Despite these growing concerns and legislative efforts, major social media companies have not publicly responded to Murthy’s call for warning labels. The push for such labels is part of broader initiatives to mitigate the mental health risks associated with social media use among adolescents, aiming to reduce issues like anxiety and depression linked to these platforms.

New York lawmakers pass bills on social media restrictions

New York state lawmakers have passed new legislation to restrict social media platforms from showing ‘addictive’ algorithmic content to users under 18 without parental consent. The measure to implement aims to mitigate online risks to children, making New York the latest state to take such action. A companion bill was also passed, which limits online sites from collecting and selling the personal data of minors.

Governor Kathy Hochul is expected to sign both bills into law, calling them a significant step toward addressing the youth mental health crisis and ensuring a safer digital environment. The legislation could impact revenues for social media companies like Meta, which generated significant income from advertising to minors.

While industry associations have criticised the bills as unconstitutional and an assault on free speech, proponents argue that the measures are necessary to protect adolescents from mental health issues linked to excessive social media use. The SAFE (Stop Addictive Feeds Exploitation) for Kids Act will require parental consent for minors to view algorithm-driven content instead of providing a chronological feed of followed accounts and popular content.

The New York Child Data Protection Act, the companion bill, will bar online sites from collecting, using, or selling the personal data of minors without informed consent.

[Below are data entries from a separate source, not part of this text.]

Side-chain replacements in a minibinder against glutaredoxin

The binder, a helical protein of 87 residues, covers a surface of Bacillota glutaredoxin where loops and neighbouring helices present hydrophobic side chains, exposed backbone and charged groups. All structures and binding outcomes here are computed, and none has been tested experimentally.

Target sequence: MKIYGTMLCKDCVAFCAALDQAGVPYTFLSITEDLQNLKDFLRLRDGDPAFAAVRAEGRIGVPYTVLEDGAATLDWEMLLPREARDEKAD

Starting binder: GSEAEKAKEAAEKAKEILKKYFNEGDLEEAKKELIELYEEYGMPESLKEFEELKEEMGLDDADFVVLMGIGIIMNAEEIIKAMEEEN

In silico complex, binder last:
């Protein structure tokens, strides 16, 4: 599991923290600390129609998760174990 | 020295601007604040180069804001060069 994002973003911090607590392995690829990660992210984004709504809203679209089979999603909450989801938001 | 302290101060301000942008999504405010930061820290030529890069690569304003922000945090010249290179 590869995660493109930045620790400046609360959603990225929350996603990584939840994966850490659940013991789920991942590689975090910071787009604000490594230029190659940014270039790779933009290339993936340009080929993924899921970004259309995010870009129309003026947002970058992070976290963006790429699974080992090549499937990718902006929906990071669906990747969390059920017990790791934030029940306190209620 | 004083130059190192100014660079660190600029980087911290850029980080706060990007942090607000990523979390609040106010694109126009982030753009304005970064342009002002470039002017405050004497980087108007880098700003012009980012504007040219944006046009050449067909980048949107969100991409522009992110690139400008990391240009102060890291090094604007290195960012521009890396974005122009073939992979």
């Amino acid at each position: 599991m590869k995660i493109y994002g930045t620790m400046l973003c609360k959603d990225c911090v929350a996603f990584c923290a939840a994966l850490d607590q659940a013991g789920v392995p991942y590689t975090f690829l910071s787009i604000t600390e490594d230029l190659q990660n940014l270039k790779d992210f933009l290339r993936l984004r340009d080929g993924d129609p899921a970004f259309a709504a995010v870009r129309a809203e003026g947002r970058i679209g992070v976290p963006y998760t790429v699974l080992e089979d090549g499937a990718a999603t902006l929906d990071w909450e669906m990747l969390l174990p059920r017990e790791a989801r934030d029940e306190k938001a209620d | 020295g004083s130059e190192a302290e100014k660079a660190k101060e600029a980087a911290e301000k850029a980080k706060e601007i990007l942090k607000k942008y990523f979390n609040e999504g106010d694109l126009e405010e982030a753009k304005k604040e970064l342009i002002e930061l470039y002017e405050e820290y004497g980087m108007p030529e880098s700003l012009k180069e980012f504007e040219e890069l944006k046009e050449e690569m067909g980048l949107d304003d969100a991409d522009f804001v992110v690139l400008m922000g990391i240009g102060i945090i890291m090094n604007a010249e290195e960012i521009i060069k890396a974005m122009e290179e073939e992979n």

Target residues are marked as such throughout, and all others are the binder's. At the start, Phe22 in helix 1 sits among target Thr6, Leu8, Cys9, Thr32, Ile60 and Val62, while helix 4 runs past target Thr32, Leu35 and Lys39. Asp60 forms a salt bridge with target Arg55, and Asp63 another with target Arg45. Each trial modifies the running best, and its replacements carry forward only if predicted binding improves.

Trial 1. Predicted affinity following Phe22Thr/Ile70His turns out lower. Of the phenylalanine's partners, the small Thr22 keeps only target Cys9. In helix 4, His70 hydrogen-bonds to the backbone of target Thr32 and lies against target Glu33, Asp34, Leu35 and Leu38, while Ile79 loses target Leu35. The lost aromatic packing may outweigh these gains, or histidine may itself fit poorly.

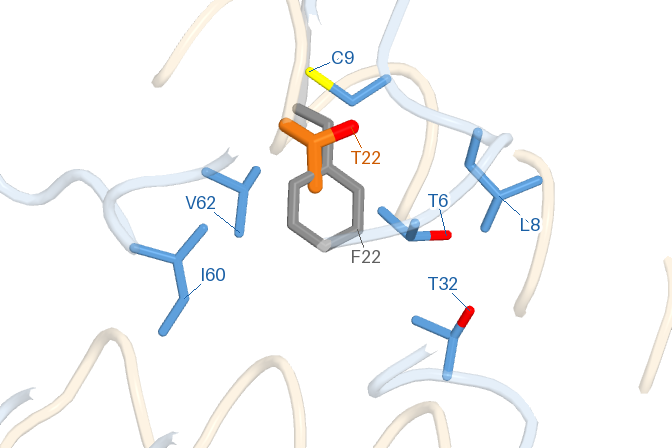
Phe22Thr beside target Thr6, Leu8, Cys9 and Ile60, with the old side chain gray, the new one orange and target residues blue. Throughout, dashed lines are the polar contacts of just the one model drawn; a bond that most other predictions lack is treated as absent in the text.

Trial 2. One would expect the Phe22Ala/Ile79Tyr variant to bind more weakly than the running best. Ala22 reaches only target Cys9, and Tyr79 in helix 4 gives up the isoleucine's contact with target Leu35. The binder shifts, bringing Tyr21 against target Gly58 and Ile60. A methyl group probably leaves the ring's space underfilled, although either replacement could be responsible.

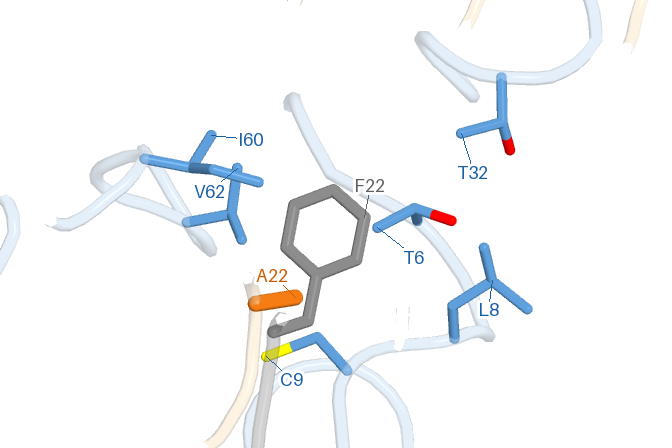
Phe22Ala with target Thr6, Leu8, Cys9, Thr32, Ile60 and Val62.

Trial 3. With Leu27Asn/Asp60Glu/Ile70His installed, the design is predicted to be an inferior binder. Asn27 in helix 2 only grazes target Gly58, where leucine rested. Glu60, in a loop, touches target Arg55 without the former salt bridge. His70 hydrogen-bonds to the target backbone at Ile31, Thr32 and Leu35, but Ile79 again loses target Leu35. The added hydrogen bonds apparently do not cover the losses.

Violations could result in significant penalties, adding a layer of protection for young internet users.

Microsoft faces GDPR investigation over data protection concerns

The advocacy group NOYB has filed two complaints against Microsoft’s 365 Education software suite, alleging that the company is shifting its responsibilities for children’s personal data onto schools that are not equipped to handle these responsibilities. The complaints centre on concerns about transparency and processing children’s data on the Microsoft platform, potentially violating the European Union’s General Data Protection Regulation (GDPR).

The first complaint alleges that Microsoft’s contracts with schools attempt to shift responsibility for GDPR compliance onto them despite schools lacking the capacity to monitor or enforce Microsoft’s data practices. That could result in children’s data being processed in ways that do not comply with GDPR. The second complaint highlights the use of tracking cookies within Microsoft 365 Education software, which reportedly collects user browsing data and analyses user behaviour, potentially for advertising purposes.

NOYB claims that such tracking practices occur without users’ consent or the schools’ knowledge, and there appears to be no legal justification for it under GDPR. They request that the Austrian Data Protection Authority investigate the complaints and determine the extent of data processing by Microsoft 365 Education. The group has also urged the authority to impose fines if GDPR violations are confirmed.

Microsoft has not yet responded to the complaints. Still, the company has stated that its 365 for Education complies with GDPR and other applicable privacy laws and that it thoroughly protects the privacy of its young users.